L’enjeu des signaux faibles et de l’anticipation
Ces crises rappellent combien la capacité à détecter les signaux faibles est devenue essentielle. Certains sujets, a priori anodins, peuvent exploser en quelques heures sur les réseaux sociaux. La SNCF a mis en place une veille spécifique sur des thématiques sensibles comme :
- Le handicap
- Les questions de genre
- Les sujets politiques
- Le bien-être animal
Chaque alerte est évaluée en temps réel par un data analyst, en lien direct avec le Dirigeant National Communication de Crise (DNcom) du groupe SNCF. L’enjeu : s’autosaisir avant que la crise n’éclate au grand jour.
Employee advocacy et dirigeants sur les réseaux : une stratégie d’incarnation
La SNCF a également pris le virage de l’employee advocacy. Les cheminots sont nombreux à défendre spontanément leur entreprise sur les réseaux, certains rassemblant plus de 100 000 abonnés sur X (ex-Twitter). Ce dispositif est encouragé et animé par la direction de la communication et de la marque du groupe SNCF, sur le mode du volontariat.
En parallèle, l’entreprise mise sur l’incarnation des messages via ses dirigeants. Jean-Pierre Farandou, Président du Groupe SNCF, est particulièrement actif sur LinkedIn et dans une moindre mesure aujourd’hui sur X. Son compte génère régulièrement davantage d’engagement que les comptes institutionnels du Groupe. Ce choix d’une communication incarnée répond à une attente de proximité et d’authenticité, dans un contexte où les algorithmes favorisent les prises de parole personnelles.
Vers plus d’interactions en privé et plus qualitatif ?

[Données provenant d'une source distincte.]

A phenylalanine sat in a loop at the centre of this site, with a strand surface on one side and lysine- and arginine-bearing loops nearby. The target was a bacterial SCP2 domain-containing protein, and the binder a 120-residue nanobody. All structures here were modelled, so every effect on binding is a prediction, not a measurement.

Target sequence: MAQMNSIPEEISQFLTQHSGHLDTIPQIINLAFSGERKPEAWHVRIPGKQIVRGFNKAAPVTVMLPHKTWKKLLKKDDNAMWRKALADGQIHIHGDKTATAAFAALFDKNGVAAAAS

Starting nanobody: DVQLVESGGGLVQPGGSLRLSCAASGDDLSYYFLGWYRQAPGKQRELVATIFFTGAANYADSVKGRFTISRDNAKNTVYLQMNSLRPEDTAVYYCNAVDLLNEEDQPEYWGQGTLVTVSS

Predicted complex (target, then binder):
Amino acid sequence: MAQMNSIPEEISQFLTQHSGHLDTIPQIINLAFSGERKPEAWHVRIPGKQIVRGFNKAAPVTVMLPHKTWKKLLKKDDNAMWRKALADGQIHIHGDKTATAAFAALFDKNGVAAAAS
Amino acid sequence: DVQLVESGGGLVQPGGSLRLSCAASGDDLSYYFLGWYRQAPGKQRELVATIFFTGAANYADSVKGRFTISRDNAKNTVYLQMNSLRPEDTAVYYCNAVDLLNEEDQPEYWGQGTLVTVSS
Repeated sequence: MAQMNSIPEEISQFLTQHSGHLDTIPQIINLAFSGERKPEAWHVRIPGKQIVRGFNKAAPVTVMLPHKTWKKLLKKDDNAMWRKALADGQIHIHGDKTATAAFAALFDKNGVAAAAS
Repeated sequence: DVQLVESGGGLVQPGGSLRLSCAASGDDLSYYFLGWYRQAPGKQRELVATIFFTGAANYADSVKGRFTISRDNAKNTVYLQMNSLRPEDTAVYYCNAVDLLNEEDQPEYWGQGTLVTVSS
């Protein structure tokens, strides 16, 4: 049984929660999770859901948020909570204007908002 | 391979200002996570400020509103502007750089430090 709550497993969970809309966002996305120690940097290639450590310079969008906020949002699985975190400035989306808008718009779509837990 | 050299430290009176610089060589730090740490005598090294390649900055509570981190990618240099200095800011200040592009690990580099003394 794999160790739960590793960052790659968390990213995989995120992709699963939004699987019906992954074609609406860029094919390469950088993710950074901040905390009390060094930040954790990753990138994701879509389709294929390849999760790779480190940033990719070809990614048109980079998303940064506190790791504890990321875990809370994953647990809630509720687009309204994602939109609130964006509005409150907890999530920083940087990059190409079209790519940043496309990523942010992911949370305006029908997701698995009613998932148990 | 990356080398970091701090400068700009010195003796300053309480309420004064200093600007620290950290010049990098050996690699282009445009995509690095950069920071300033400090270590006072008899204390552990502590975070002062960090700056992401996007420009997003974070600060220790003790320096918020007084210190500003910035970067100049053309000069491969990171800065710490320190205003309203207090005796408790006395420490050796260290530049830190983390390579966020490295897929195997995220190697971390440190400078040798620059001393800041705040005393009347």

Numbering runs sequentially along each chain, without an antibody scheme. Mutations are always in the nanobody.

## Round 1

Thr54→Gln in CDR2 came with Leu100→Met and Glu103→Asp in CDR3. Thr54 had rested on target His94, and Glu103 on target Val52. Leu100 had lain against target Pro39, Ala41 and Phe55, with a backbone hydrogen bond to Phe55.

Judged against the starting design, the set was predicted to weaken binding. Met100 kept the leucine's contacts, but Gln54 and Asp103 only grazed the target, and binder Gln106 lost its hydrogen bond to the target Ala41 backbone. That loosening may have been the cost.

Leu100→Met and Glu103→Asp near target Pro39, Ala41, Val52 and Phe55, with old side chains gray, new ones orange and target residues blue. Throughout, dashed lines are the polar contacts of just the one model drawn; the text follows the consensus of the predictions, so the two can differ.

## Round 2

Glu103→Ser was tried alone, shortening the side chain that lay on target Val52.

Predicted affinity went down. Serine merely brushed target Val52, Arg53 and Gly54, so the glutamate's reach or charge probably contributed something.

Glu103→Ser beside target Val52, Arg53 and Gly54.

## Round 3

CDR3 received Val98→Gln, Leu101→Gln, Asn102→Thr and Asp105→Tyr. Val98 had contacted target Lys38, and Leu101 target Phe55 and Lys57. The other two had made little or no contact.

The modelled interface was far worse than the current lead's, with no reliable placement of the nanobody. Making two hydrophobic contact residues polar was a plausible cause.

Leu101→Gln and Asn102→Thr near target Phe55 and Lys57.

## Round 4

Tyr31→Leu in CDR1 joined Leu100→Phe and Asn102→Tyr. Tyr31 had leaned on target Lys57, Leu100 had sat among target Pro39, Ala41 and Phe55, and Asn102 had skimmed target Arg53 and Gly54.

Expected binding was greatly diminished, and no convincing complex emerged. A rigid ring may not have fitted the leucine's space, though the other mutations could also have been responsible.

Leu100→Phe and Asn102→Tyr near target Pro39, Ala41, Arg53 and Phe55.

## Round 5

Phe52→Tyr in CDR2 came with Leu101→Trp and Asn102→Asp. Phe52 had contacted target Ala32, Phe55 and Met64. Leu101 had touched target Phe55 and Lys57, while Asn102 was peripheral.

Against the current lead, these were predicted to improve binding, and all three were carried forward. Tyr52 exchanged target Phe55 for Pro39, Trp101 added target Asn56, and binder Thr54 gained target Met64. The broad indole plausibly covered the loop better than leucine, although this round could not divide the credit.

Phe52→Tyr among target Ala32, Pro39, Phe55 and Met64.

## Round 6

Au-delà des crises, une évolution structurelle se dessine. La SNCF observe une baisse des volumes d’interpellations publiques sur les réseaux comme X, au profit de messages privés ou d’échanges sur WhatsApp. Le temps où les utilisateurs prenaient à témoin toute leur communauté semble s’estomper, au profit d’une relation client plus personnalisée.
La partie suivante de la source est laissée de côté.